Hepatology Shorts: Glycosylation Disorders, MMF hepatotoxicity & Wilson’s Disease

R Colantuono et al. JPGN 2021; 73: 444-454. Liver Involvement in Congenital Disorders of Glycosylation: A Systematic Review

Key points:

  • There are over 130 different types of CDG with 41 that have liver involvement; 7 with a hepatopathy and 34 with in the context of multisystem disease.
  • Transferrin isoform analysis (Isoelectric focusing or high-performance liquid chromotography) detects about 50% of the CDGs; hence, genetic panel or exome sequencing is needed for diagnosis in many cases.

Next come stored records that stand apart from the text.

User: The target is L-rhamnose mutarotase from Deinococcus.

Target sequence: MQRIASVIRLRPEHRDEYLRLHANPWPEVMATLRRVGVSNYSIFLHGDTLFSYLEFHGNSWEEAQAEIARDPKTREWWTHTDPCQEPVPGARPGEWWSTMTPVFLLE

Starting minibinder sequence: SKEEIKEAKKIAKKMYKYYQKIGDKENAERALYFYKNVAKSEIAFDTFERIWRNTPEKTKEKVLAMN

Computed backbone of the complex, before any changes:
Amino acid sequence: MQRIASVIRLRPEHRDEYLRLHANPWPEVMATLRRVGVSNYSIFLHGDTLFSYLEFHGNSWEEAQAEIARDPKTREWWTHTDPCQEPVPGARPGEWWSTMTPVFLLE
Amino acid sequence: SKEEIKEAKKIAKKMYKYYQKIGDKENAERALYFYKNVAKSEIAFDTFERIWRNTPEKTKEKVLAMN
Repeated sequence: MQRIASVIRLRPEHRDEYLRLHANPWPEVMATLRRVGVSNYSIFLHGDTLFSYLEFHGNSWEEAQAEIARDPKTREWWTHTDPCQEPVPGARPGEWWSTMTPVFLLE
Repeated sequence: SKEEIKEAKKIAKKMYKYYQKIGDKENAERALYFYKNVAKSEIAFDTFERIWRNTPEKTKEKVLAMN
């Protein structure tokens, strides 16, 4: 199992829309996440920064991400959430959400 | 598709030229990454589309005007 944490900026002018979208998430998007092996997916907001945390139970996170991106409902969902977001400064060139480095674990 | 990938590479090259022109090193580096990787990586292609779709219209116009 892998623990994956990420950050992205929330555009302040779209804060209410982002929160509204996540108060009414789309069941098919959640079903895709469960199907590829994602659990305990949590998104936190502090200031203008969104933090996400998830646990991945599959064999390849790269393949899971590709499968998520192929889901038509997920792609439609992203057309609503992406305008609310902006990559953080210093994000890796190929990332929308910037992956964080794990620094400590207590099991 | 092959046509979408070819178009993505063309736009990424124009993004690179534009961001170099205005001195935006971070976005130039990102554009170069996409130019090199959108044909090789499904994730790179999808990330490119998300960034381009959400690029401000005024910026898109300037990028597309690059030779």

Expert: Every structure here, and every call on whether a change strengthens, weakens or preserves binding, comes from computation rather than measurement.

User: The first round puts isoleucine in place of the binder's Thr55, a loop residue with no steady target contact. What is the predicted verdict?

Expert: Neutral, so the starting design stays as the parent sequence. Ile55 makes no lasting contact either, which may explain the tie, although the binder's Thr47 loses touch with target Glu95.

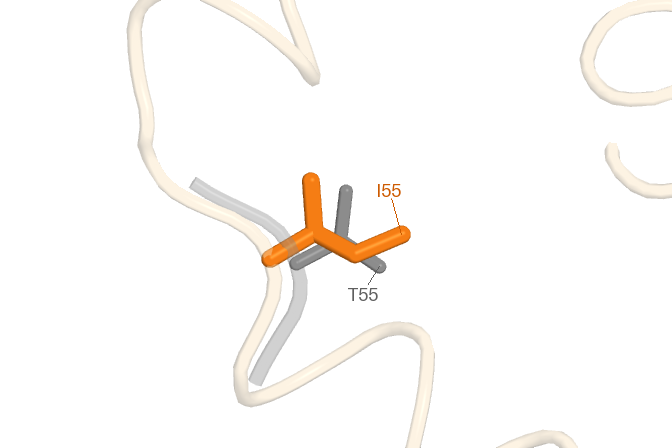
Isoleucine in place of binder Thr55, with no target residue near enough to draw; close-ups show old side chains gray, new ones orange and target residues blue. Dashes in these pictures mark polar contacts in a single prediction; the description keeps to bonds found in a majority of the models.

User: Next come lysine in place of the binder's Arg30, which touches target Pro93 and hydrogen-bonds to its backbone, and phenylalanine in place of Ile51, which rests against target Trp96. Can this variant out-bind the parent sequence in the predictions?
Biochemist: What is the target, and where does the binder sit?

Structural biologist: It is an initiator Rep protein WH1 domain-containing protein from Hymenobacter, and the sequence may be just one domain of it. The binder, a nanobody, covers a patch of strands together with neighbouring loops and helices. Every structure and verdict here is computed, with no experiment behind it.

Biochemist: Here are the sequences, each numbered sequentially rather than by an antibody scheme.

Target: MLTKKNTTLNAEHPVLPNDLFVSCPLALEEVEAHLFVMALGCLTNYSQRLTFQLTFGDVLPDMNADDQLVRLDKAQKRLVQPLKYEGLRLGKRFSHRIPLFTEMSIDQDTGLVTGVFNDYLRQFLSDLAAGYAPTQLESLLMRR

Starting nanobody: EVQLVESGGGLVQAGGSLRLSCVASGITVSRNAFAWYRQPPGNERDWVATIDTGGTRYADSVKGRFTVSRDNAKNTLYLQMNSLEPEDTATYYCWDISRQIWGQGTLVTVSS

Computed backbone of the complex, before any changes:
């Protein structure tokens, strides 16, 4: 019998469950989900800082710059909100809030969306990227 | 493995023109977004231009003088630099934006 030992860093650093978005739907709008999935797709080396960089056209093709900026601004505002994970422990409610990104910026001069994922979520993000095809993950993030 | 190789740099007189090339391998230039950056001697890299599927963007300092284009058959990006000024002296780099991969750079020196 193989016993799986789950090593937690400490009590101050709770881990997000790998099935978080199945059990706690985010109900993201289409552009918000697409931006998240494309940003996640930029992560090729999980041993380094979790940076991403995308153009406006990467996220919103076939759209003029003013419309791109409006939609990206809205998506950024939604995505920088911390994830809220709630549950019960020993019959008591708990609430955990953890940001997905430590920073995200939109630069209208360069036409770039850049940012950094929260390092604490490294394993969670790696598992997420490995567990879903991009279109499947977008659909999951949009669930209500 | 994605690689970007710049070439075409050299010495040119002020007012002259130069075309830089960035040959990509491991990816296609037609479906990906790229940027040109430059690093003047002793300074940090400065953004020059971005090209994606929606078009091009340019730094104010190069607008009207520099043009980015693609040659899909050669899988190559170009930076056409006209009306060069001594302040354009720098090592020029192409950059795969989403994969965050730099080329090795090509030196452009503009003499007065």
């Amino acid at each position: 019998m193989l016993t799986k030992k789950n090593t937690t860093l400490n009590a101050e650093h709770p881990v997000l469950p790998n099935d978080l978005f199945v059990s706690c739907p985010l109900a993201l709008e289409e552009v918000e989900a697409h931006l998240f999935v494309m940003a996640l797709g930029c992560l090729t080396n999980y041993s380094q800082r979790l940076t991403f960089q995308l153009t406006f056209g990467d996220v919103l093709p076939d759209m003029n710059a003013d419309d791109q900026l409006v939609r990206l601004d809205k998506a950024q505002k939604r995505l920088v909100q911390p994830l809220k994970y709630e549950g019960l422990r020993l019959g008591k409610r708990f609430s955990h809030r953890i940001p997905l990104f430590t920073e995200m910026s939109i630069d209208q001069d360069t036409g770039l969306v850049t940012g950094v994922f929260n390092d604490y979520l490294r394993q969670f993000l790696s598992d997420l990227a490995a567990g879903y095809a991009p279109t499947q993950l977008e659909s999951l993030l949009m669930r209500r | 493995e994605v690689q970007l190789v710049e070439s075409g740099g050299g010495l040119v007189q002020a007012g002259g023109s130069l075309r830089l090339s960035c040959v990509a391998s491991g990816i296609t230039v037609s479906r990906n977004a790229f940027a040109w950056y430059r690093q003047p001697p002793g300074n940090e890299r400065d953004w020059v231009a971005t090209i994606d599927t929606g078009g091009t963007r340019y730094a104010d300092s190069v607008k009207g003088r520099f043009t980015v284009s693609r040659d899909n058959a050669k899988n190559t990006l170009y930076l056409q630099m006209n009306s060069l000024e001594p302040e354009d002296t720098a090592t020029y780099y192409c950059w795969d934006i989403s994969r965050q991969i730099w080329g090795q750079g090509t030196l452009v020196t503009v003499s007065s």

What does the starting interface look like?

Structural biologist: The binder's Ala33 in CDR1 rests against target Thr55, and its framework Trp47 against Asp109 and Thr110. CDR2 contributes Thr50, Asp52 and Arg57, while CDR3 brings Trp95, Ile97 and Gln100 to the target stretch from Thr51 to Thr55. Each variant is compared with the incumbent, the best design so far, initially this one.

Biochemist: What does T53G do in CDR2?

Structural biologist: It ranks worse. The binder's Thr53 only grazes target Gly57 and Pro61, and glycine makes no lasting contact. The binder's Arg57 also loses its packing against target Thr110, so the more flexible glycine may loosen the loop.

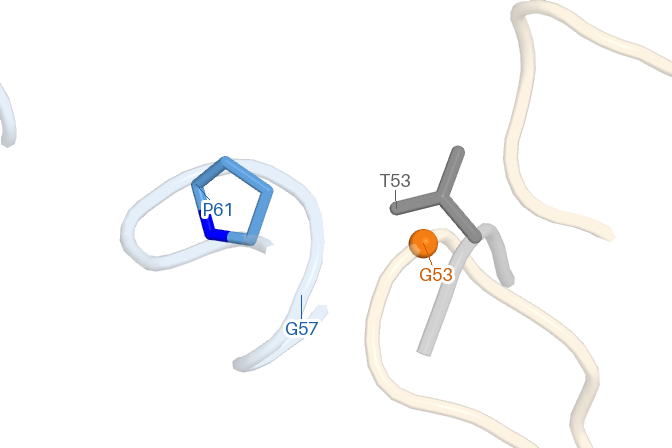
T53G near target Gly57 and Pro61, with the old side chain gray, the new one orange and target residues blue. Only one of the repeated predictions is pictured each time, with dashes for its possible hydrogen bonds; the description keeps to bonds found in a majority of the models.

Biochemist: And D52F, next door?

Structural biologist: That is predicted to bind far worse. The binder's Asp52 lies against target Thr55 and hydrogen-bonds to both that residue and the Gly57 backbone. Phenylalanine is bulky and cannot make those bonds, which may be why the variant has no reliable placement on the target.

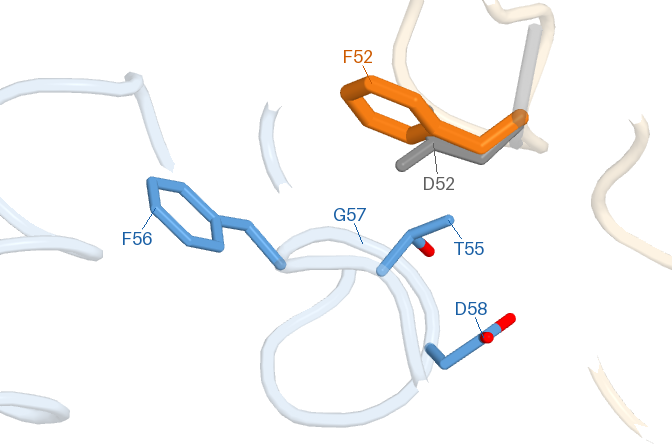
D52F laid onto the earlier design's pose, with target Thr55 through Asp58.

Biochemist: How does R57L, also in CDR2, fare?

M Warren et al. JPGN 2021; 73: 463-470. Mycophenolate Mofetil Hepatotoxicity Associated With Mitochondrial Abnormality in Liver Transplant Recipients and Mice

Key points:

  • 4 cases of MMF hepatoxicity are presented along with EM changes which revealed unequivocal mitochondrial abnormalities similar to those seen in primary and secondary mitochondrial disorders
  • MMF hepatotoxicity was confirmed in mouse study showing that MMF caused various stress changes in the mitochondria
  • Conclusion: Although MMF is safe for the majority of patients, MMF can cause mitochondrial stress, which may trigger more severe mitochondrial abnormalities in a small subset which can be evident with EM.

E Couchonnal et al JGPN; 73: e80-e86. Pediatric Wilson’s Disease: Phenotypic, Genetic Characterization and Outcome of 182 Children in France

This study examined the clinical data from 182 pediatric patients. WD was diagnosed at a mean age of 10.7 years. Overall survival at 20 years of followup was 98% and patient and transplant-free survival was 84% at 20 years.